Segment Open

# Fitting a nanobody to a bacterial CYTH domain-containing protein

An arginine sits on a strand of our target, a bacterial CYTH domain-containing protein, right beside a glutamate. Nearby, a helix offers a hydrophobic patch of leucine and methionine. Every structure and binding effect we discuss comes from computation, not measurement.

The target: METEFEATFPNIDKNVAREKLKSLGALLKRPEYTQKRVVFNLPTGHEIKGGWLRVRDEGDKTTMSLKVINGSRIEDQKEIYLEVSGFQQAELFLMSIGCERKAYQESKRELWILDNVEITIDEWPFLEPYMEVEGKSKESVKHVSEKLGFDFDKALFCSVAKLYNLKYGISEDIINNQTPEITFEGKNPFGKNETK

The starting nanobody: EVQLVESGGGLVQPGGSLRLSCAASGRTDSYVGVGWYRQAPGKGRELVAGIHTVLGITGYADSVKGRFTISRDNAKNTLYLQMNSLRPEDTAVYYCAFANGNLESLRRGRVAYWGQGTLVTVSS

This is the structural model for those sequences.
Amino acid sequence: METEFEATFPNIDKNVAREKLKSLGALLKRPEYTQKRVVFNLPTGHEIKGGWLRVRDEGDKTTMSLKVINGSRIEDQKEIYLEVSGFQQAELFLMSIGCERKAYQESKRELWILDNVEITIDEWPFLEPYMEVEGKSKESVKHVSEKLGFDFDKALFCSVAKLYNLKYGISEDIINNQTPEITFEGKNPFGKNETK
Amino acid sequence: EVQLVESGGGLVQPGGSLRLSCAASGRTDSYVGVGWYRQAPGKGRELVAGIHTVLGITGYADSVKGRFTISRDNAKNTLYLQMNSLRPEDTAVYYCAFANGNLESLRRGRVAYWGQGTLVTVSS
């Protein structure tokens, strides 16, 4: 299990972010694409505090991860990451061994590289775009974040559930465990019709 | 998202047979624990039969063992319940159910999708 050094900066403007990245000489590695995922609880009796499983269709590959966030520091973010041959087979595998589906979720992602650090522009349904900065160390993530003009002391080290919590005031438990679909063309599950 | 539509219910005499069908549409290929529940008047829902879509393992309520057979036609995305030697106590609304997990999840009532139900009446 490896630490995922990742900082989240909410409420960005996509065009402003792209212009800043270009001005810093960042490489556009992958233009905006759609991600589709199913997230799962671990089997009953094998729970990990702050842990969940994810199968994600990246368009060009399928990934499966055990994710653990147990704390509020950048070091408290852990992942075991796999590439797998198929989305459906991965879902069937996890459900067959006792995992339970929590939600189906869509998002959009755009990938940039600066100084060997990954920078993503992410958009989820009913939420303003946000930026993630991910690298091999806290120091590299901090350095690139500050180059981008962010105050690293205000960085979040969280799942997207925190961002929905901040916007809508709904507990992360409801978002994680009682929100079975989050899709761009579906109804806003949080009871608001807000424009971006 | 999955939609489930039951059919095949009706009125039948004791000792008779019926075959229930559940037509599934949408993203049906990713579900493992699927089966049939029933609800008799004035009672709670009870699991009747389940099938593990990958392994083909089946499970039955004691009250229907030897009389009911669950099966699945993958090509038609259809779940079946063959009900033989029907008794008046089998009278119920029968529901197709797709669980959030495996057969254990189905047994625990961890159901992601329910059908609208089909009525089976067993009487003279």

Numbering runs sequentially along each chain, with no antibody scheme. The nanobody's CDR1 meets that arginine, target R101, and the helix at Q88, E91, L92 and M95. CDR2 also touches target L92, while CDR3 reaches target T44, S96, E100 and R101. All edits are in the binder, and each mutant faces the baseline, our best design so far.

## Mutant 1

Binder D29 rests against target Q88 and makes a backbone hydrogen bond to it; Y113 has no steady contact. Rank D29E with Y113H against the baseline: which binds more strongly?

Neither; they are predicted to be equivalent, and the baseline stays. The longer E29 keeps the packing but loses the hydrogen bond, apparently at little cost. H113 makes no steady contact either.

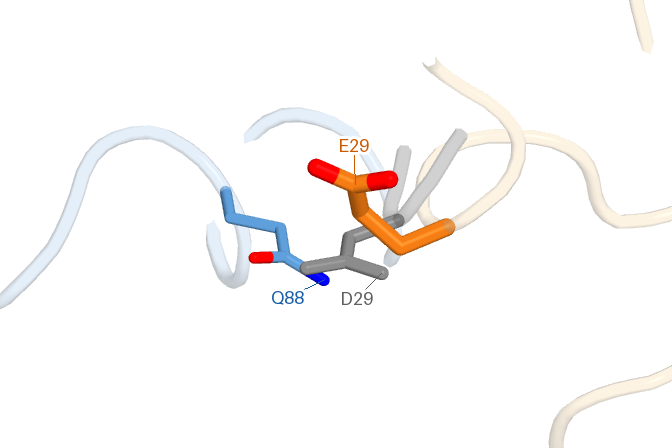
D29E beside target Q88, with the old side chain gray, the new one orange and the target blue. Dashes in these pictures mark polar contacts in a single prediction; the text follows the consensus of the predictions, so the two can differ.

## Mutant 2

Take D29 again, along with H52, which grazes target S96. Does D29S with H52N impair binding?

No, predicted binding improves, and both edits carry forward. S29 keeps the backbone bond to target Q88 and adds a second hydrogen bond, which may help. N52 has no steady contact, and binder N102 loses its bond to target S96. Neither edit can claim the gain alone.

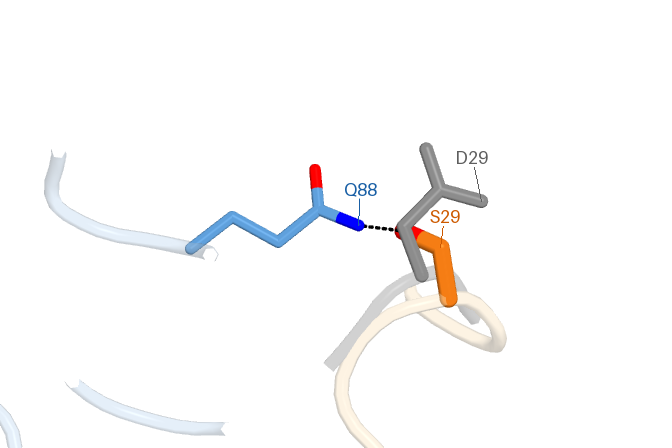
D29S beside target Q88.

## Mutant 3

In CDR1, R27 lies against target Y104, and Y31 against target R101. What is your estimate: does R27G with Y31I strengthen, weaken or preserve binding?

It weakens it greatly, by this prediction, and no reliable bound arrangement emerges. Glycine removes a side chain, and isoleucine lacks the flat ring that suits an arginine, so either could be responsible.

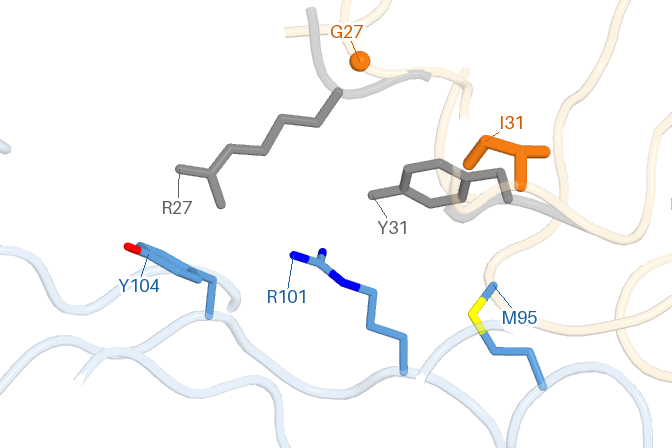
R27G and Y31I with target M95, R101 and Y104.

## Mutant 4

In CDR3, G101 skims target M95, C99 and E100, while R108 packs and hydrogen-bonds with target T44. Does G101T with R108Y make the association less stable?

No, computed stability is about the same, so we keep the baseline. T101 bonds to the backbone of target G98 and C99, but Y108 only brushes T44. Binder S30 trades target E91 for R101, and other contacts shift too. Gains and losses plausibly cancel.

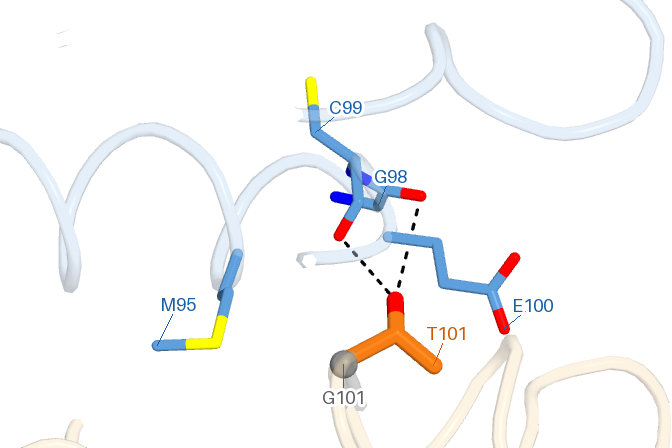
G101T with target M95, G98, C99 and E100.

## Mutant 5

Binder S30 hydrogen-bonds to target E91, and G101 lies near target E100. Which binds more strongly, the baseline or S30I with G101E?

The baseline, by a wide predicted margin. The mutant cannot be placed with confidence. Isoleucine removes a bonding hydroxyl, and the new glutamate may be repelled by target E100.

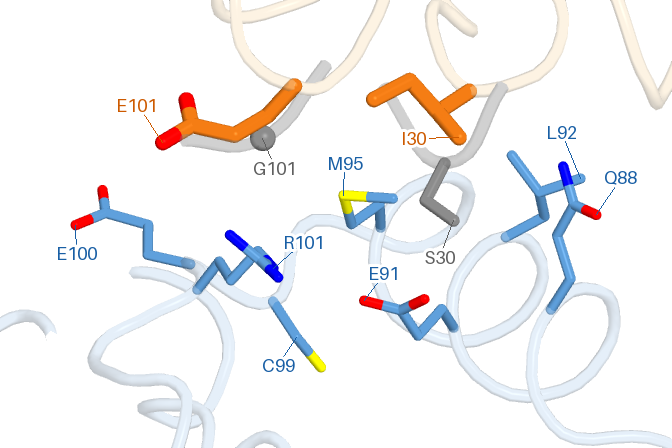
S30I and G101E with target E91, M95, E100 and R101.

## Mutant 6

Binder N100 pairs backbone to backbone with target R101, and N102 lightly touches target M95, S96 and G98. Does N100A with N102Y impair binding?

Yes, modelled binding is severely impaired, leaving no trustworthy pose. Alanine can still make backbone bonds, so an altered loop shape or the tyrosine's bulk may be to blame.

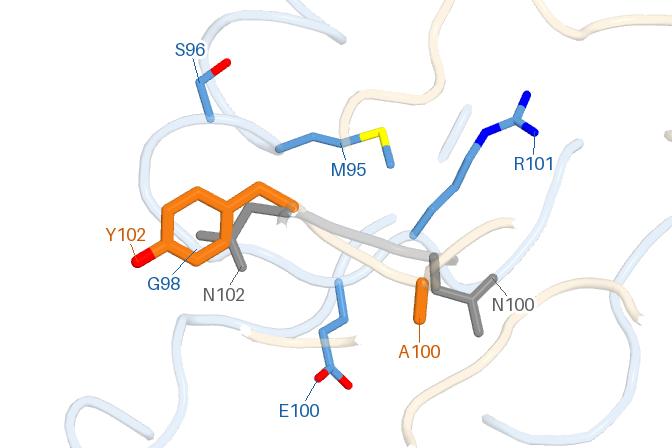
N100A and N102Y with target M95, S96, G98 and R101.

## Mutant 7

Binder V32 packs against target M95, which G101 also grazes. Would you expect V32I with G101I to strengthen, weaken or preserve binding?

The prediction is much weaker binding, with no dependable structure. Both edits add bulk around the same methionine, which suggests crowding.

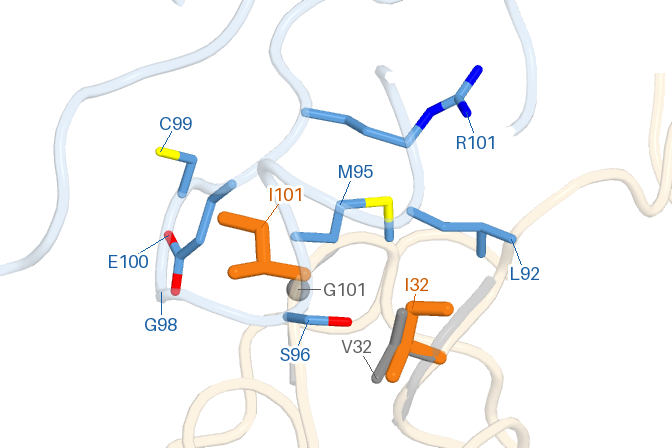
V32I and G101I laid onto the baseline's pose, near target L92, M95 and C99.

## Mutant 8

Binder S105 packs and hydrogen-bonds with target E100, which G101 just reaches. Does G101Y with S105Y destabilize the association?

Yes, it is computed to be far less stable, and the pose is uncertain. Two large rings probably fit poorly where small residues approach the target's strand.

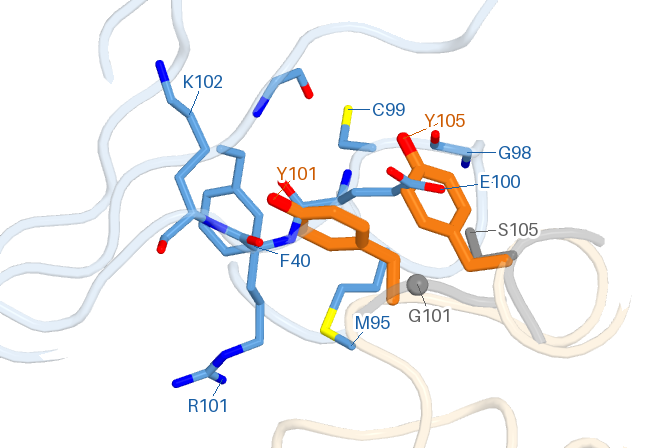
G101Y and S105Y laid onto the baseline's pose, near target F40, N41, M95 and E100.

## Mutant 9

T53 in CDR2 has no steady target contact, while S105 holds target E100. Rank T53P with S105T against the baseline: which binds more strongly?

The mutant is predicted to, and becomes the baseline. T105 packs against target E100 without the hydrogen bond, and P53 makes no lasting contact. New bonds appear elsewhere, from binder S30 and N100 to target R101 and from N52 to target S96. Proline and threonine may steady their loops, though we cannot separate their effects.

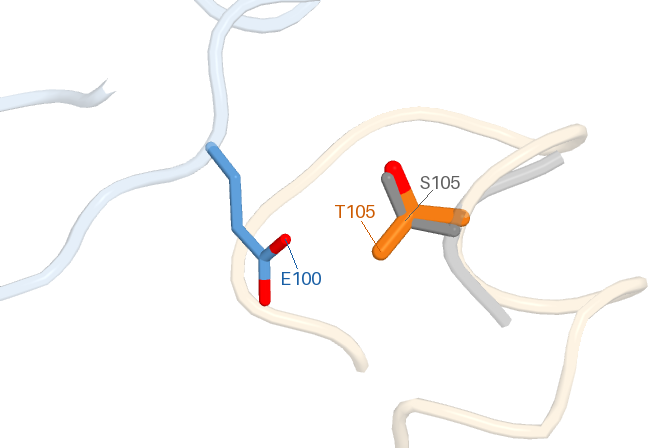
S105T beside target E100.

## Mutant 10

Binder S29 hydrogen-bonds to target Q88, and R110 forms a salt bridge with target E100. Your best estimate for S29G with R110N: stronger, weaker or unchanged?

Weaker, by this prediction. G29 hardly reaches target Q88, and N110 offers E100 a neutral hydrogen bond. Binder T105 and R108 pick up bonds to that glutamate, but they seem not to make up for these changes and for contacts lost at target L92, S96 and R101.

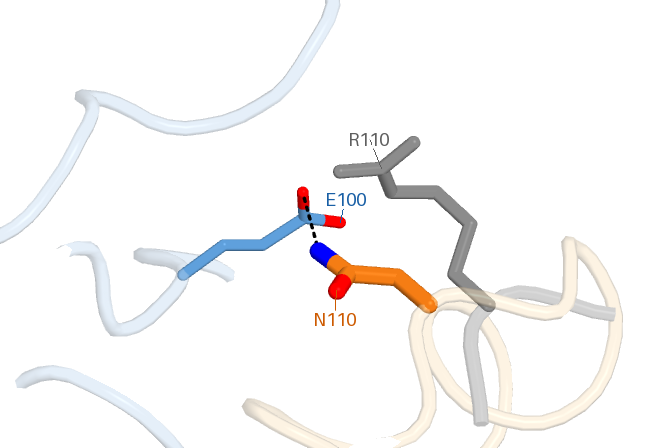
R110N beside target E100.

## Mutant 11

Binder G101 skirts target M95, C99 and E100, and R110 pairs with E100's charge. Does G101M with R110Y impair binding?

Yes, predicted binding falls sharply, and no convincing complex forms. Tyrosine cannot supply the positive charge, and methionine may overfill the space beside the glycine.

Segment Closed

- [Task brief]: Out of the records above, return only the lines from the one with "S30I and G101E" through the one with "Binder S105 packs", exactly, and none of the pictures.

- [Response area]:
S30I and G101E with target E91, M95, E100 and R101.

## Mutant 6

Binder N100 pairs backbone to backbone with target R101, and N102 lightly touches target M95, S96 and G98. Does N100A with N102Y impair binding?

Yes, modelled binding is severely impaired, leaving no trustworthy pose. Alanine can still make backbone bonds, so an altered loop shape or the tyrosine's bulk may be to blame.

N100A and N102Y with target M95, S96, G98 and R101.

## Mutant 7

Binder V32 packs against target M95, which G101 also grazes. Would you expect V32I with G101I to strengthen, weaken or preserve binding?

The prediction is much weaker binding, with no dependable structure. Both edits add bulk around the same methionine, which suggests crowding.

V32I and G101I laid onto the baseline's pose, near target L92, M95 and C99.

## Mutant 8

Binder S105 packs and hydrogen-bonds with target E100, which G101 just reaches. Does G101Y with S105Y destabilize the association?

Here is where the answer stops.